• **What you should do**:
Through the line that contains "Computed backbone of", return the data below exactly, starting at its first line; leave the rest out.

• **Dataset records**:
BEGIN

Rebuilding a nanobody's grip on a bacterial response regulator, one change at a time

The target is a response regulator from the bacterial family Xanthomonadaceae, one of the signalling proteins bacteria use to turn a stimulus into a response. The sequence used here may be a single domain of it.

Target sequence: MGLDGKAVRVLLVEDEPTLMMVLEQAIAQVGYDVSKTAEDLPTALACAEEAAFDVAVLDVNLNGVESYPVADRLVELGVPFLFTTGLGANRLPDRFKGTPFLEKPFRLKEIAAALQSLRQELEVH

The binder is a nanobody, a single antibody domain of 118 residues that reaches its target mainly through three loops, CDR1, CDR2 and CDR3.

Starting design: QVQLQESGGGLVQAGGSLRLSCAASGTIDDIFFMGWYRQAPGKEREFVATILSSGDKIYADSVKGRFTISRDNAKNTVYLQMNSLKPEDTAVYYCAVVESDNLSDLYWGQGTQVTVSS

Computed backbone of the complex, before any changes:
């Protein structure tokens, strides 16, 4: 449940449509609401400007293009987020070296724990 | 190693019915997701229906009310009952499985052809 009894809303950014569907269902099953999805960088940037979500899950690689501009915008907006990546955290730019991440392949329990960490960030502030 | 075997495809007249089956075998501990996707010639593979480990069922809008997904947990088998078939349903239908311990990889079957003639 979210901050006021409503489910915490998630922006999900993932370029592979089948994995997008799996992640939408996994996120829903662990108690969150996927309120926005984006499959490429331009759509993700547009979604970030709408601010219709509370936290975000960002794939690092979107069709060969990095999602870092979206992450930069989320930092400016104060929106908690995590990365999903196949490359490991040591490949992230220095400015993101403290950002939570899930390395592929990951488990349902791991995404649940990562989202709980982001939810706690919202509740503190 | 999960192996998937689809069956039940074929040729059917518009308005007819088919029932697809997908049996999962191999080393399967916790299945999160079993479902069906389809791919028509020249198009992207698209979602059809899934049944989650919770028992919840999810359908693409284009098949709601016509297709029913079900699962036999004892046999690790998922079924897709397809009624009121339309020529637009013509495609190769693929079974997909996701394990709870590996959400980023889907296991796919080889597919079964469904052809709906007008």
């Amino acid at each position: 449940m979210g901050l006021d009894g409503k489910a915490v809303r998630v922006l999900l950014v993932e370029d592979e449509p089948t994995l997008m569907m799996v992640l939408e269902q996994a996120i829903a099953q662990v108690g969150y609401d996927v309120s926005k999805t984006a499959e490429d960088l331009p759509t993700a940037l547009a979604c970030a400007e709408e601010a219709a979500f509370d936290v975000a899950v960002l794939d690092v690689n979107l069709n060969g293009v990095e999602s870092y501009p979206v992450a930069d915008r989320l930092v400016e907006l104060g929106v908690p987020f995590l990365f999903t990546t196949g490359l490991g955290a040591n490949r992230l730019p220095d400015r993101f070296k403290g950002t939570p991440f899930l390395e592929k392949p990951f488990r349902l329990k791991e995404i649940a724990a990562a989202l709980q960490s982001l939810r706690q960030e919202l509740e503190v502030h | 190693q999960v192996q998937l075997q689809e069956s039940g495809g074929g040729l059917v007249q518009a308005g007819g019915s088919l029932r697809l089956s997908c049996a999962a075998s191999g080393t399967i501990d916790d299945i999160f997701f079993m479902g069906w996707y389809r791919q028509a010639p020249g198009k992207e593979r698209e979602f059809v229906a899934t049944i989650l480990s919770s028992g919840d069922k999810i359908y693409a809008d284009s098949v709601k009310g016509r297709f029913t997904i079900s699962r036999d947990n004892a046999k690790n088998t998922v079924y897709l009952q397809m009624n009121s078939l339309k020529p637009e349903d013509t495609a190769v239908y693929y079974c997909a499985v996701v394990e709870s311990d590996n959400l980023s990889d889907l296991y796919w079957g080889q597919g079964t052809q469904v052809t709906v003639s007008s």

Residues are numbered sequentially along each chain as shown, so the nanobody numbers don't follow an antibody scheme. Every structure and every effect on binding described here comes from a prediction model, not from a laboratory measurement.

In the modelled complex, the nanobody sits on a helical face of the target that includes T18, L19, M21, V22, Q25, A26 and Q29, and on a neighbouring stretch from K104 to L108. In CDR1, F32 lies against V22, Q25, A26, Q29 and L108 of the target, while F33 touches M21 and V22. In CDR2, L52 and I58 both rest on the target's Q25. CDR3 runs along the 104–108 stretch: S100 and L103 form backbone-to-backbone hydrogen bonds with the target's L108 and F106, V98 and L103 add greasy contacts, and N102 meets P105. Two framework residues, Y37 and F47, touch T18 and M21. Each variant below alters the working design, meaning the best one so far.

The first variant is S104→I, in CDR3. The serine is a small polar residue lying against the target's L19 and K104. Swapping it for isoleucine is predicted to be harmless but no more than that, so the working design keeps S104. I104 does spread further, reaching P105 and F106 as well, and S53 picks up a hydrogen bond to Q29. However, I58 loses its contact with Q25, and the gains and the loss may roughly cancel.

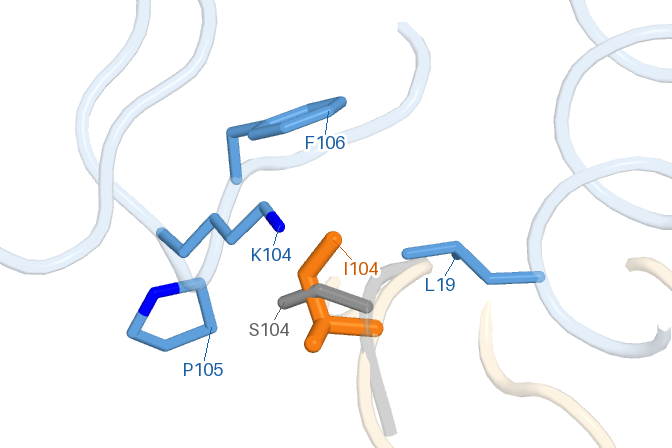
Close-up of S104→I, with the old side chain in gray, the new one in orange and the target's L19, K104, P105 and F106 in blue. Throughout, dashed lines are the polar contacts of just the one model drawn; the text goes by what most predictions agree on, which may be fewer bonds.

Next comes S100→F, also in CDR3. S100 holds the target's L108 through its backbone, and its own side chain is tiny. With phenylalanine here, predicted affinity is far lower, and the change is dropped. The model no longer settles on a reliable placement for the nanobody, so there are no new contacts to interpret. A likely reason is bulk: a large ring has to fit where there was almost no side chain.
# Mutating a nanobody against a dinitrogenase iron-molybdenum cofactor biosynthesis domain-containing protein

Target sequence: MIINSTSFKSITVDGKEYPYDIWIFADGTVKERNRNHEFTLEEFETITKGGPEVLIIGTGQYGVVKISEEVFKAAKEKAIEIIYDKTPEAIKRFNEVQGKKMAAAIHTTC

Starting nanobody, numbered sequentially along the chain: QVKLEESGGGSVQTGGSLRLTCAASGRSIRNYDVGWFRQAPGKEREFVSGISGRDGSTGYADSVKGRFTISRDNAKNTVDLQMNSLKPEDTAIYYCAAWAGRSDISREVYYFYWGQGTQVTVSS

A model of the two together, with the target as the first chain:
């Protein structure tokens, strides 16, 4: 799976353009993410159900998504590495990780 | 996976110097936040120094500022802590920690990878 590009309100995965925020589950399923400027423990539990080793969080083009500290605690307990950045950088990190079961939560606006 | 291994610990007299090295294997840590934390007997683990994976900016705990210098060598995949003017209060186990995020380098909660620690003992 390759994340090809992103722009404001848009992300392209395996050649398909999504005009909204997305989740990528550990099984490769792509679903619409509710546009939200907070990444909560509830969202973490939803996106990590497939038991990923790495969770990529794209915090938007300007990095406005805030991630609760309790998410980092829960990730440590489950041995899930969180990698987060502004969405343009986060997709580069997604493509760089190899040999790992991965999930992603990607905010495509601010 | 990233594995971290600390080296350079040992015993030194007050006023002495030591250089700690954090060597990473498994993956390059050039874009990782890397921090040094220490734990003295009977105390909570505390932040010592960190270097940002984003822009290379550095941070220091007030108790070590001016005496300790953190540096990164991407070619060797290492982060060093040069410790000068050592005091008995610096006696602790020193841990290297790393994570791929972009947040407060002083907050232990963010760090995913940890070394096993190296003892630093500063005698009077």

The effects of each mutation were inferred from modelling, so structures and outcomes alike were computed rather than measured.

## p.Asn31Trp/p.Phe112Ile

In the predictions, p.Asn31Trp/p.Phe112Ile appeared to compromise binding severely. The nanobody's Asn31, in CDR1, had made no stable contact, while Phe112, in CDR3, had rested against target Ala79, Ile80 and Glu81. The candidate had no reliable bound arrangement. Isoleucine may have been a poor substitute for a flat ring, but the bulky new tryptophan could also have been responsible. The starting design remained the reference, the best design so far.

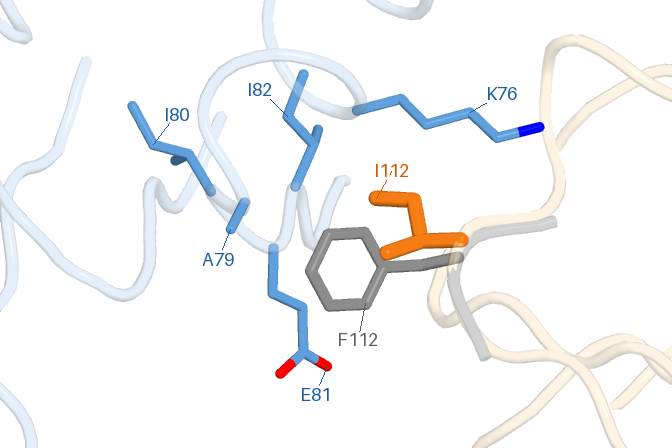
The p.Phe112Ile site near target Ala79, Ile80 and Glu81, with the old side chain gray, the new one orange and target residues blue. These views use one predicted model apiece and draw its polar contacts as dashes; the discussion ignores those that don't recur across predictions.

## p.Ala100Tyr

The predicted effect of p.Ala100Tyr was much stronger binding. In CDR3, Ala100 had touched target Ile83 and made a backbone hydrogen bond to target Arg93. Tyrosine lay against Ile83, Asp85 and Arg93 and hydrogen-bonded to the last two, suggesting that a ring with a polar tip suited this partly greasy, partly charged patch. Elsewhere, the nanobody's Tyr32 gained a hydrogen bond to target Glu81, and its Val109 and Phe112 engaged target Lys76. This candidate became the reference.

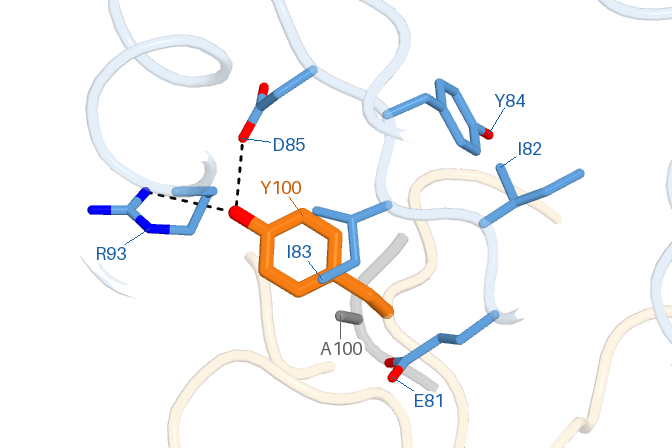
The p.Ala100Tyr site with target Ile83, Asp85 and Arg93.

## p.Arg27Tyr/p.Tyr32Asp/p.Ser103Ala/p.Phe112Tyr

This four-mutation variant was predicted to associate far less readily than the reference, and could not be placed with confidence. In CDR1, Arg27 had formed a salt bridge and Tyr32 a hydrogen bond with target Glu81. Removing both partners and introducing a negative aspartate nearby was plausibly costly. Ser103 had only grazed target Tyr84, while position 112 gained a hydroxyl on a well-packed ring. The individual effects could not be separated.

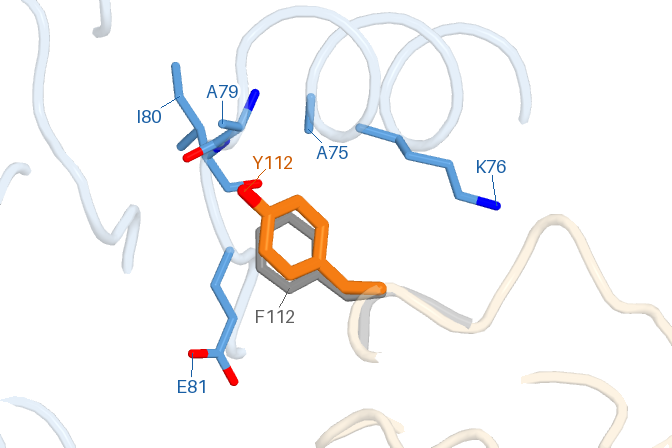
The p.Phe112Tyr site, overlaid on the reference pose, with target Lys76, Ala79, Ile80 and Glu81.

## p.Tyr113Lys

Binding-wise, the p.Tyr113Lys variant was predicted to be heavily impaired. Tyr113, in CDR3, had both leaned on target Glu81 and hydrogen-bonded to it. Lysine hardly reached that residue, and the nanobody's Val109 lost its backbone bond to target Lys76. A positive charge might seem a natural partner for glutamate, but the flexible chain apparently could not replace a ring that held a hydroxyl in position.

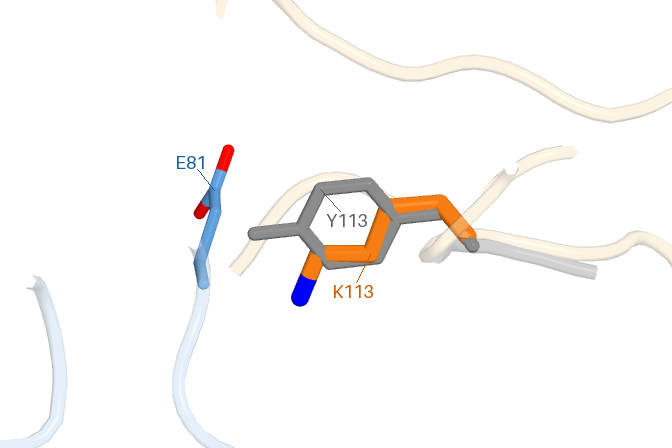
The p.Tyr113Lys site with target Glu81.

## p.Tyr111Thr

END

• **Finished task**:
Rebuilding a nanobody's grip on a bacterial response regulator, one change at a time

The target is a response regulator from the bacterial family Xanthomonadaceae, one of the signalling proteins bacteria use to turn a stimulus into a response. The sequence used here may be a single domain of it.

Target sequence: MGLDGKAVRVLLVEDEPTLMMVLEQAIAQVGYDVSKTAEDLPTALACAEEAAFDVAVLDVNLNGVESYPVADRLVELGVPFLFTTGLGANRLPDRFKGTPFLEKPFRLKEIAAALQSLRQELEVH

The binder is a nanobody, a single antibody domain of 118 residues that reaches its target mainly through three loops, CDR1, CDR2 and CDR3.

Starting design: QVQLQESGGGLVQAGGSLRLSCAASGTIDDIFFMGWYRQAPGKEREFVATILSSGDKIYADSVKGRFTISRDNAKNTVYLQMNSLKPEDTAVYYCAVVESDNLSDLYWGQGTQVTVSS

Computed backbone of the complex, before any changes:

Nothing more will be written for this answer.